* Required work *
Determine which lines of the records include the word "residues", and copy them.

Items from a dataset

* * * * *

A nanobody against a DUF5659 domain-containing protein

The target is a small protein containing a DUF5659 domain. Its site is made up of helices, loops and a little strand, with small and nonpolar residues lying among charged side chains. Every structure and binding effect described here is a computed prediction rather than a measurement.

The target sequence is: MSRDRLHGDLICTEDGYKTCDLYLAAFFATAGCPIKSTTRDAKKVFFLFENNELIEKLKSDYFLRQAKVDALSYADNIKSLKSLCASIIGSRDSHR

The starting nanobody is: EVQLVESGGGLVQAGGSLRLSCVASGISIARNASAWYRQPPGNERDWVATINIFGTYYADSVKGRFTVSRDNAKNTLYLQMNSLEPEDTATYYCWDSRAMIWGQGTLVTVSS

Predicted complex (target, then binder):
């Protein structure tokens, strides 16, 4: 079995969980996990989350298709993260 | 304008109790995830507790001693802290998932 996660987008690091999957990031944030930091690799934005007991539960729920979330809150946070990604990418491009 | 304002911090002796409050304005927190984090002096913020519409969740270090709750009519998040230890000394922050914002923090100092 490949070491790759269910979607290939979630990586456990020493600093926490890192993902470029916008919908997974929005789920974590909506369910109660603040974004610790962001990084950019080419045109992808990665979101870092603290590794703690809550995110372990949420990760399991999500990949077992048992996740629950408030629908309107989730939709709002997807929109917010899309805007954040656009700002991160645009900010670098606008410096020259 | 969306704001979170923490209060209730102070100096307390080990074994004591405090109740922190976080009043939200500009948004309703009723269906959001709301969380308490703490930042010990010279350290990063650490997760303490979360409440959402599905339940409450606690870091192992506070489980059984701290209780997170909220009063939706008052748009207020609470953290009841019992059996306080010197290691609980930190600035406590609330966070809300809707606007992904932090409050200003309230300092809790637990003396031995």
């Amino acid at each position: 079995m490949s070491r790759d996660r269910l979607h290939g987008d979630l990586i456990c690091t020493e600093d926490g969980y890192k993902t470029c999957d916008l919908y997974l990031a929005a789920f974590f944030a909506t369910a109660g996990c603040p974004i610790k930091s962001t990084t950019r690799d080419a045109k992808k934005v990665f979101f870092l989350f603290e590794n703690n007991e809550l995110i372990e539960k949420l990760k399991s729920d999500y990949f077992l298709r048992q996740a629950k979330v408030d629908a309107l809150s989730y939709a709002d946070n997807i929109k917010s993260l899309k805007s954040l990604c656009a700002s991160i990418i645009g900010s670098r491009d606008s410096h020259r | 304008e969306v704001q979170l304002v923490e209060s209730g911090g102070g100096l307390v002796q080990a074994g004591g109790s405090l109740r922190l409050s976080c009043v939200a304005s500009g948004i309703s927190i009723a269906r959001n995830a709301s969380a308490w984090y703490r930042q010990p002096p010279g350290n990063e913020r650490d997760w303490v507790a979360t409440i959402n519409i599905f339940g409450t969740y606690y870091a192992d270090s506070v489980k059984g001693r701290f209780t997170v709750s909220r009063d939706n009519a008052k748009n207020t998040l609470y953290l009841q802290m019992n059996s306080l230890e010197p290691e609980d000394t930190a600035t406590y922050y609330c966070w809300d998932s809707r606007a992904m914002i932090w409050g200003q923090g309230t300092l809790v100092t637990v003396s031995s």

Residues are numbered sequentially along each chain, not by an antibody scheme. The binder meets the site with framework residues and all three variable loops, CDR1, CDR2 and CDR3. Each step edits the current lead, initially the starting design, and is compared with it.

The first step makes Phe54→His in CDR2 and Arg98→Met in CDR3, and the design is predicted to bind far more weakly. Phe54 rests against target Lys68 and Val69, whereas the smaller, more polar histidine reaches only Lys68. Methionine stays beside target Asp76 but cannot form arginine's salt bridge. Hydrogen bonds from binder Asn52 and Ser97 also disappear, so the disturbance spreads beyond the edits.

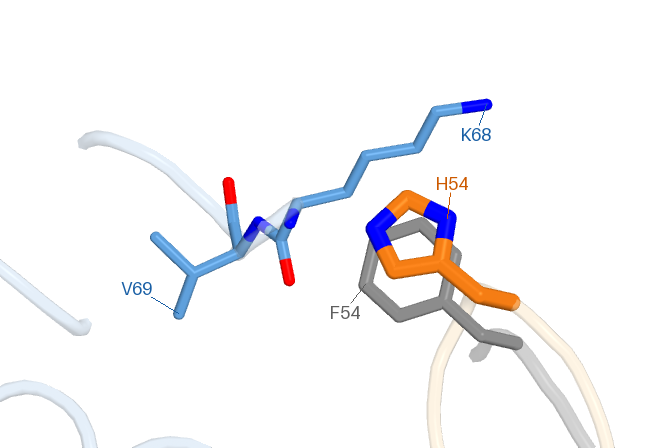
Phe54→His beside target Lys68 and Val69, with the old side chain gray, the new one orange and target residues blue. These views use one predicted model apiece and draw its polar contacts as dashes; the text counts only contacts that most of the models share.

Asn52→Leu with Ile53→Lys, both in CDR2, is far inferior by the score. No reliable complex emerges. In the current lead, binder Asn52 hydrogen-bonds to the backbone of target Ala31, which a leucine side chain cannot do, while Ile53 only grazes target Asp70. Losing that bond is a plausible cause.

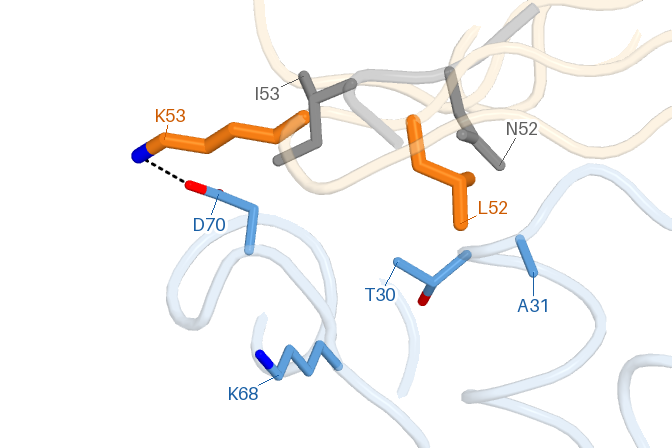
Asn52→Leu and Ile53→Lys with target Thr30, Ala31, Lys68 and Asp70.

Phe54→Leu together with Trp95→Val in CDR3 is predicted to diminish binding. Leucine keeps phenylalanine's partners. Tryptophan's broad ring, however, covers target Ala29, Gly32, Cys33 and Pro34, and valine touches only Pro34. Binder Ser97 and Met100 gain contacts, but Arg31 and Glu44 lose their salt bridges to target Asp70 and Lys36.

* * * * *

* Expected answer *
The target is a small protein containing a DUF5659 domain. Its site is made up of helices, loops and a little strand, with small and nonpolar residues lying among charged side chains. Every structure and binding effect described here is a computed prediction rather than a measurement.
Residues are numbered sequentially along each chain, not by an antibody scheme. The binder meets the site with framework residues and all three variable loops, CDR1, CDR2 and CDR3. Each step edits the current lead, initially the starting design, and is compared with it.
Phe54→His beside target Lys68 and Val69, with the old side chain gray, the new one orange and target residues blue. These views use one predicted model apiece and draw its polar contacts as dashes; the text counts only contacts that most of the models share.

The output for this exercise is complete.